The massive fog of smoke that now envelops the San Francisco Bay Area has been a boon to sellers of masks and air purifiers and those made sick will only make the privately owned pharmaceutical companies and hospitals richer. Part of the failure of city and county governments to step into this crisis is that healthcare is seen as a separate entity to their responsibilities. In countries with socialized medicine, the government is more likely to be proactive in such a crisis, specifically so as not to burden their public health systems. A single payer system, or the implementation of Medicare for All could begin to integrate preventative measures into a democratically controlled health system that looks at the all-round well being of all people.
The Democratic Party now has a super majority in both California state houses. California is increasingly becoming a one-party state. However, working people continue to have their voice and their concerns shut out from the state’s affairs. Socialist Alternative campaigned to send Jovanka Beckles, a member of the Democratic Socialists of America to the State Assembly where she could have been the lone voice for working people that was willing to call out big business in crises like these.
Alexandria Ocasio-Cortez recently joined a sit-in at likely House Speaker Nancy Pelosi’s office to highlight inaction by the establishment on climate change. This was a good start for the new Congressperson. Were she, as the voice of a new generation, to issue a call for mass mobilizations for a Green New Deal, alongside progressive unions, the billionaires and the right could be pushed back.,These mobilizations would need to be centered on a clear program to tax the rich to fund affordable housing, universal healthcare and education and for massive investment in retooling the economy on a sustainable basis.

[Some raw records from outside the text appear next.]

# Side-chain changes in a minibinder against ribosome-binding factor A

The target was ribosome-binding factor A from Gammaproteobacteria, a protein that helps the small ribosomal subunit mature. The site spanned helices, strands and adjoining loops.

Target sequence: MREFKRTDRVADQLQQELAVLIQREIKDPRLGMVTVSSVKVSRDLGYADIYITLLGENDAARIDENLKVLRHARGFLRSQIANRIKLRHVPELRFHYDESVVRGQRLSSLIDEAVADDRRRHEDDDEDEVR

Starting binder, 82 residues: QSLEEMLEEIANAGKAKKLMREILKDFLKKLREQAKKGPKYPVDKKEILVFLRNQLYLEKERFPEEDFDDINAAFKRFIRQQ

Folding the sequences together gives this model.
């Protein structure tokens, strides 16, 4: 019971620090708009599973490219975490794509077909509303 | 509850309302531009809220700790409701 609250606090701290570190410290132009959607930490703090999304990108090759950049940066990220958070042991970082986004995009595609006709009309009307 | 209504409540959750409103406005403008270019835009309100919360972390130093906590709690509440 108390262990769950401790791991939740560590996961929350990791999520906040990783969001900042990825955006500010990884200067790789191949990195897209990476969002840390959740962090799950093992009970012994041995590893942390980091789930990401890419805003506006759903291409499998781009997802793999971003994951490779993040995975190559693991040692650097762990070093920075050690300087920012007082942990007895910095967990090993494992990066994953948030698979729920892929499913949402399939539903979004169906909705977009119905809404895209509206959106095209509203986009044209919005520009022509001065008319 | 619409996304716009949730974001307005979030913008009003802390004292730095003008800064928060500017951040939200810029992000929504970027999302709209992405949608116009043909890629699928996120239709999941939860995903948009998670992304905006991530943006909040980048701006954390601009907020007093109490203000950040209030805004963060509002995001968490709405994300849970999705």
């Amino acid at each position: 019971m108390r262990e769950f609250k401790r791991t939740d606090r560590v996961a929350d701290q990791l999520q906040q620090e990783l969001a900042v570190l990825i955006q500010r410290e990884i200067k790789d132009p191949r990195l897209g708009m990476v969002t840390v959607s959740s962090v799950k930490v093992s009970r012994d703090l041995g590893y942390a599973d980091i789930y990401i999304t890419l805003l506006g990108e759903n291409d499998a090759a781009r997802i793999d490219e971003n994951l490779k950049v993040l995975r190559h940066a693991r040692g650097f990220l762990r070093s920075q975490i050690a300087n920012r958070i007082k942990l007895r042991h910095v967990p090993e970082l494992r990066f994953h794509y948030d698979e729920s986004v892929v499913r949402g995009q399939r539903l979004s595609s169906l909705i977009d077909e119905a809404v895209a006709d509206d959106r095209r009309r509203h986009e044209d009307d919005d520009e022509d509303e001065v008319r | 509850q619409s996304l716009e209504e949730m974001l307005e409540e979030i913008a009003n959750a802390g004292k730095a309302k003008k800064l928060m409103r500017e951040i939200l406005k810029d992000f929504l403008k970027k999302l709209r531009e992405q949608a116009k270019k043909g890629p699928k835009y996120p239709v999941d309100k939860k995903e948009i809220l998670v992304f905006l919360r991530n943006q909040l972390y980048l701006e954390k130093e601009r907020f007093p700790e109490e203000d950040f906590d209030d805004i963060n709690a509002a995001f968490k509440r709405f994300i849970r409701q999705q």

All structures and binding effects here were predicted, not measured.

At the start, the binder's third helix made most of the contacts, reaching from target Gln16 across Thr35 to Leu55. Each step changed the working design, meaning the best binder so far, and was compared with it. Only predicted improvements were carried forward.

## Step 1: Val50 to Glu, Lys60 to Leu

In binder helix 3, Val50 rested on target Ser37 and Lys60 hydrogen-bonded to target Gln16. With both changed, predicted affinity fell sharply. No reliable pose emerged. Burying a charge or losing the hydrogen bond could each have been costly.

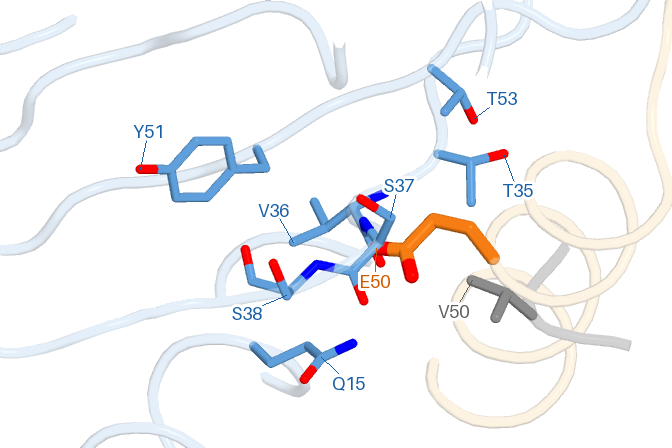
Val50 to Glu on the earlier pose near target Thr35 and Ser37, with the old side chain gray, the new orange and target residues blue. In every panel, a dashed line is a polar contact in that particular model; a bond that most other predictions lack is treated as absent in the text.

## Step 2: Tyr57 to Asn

The incredible human tragedy of the fire itself has gripped the attention of all Californians. The stories of those that managed to flee the fire in time reminds us of the terrible suffering of those that could not. Over 50,000 people have evacuated. The full resources of the state must be mobilized to provide quality temporary shelter until permanent affordable housing can be built. This fire has further underlined the crisis of availability of housing in California. It has further underlined the need for a high quality Medicare for All health system. These fire crises will continue. The poor response must not.
Working people in California were completely unprepared for the current smoke crisis that has hundreds of thousands beginning to display symptoms of respiratory distress. The governing party of the state, the Democratic Party, have the experts at hand that could have predicted this crisis: what they were lacking was the will to put the people first. We need a party that will put our needs first and will be independent of what the private healthcare, utility and fossil fuel companies demand. Ultimately we need to get rid of the entire system of capitalism that creates disasters like the Camp Fire and then is completely unable to respond to them.
- Tax California’s 1% to fully fund public infrastructure and disaster preparedness;
- Green New Deal for California’s economy: union jobs for all;
- End Fossil Fuel extraction;
- Medicare for All Now!
- Bring PG&E into public ownership, as well as the fossil fuel industry and energy sector generally, under democratic control;
- Affordable, Safe Housing Available to all through Taxing the Rich.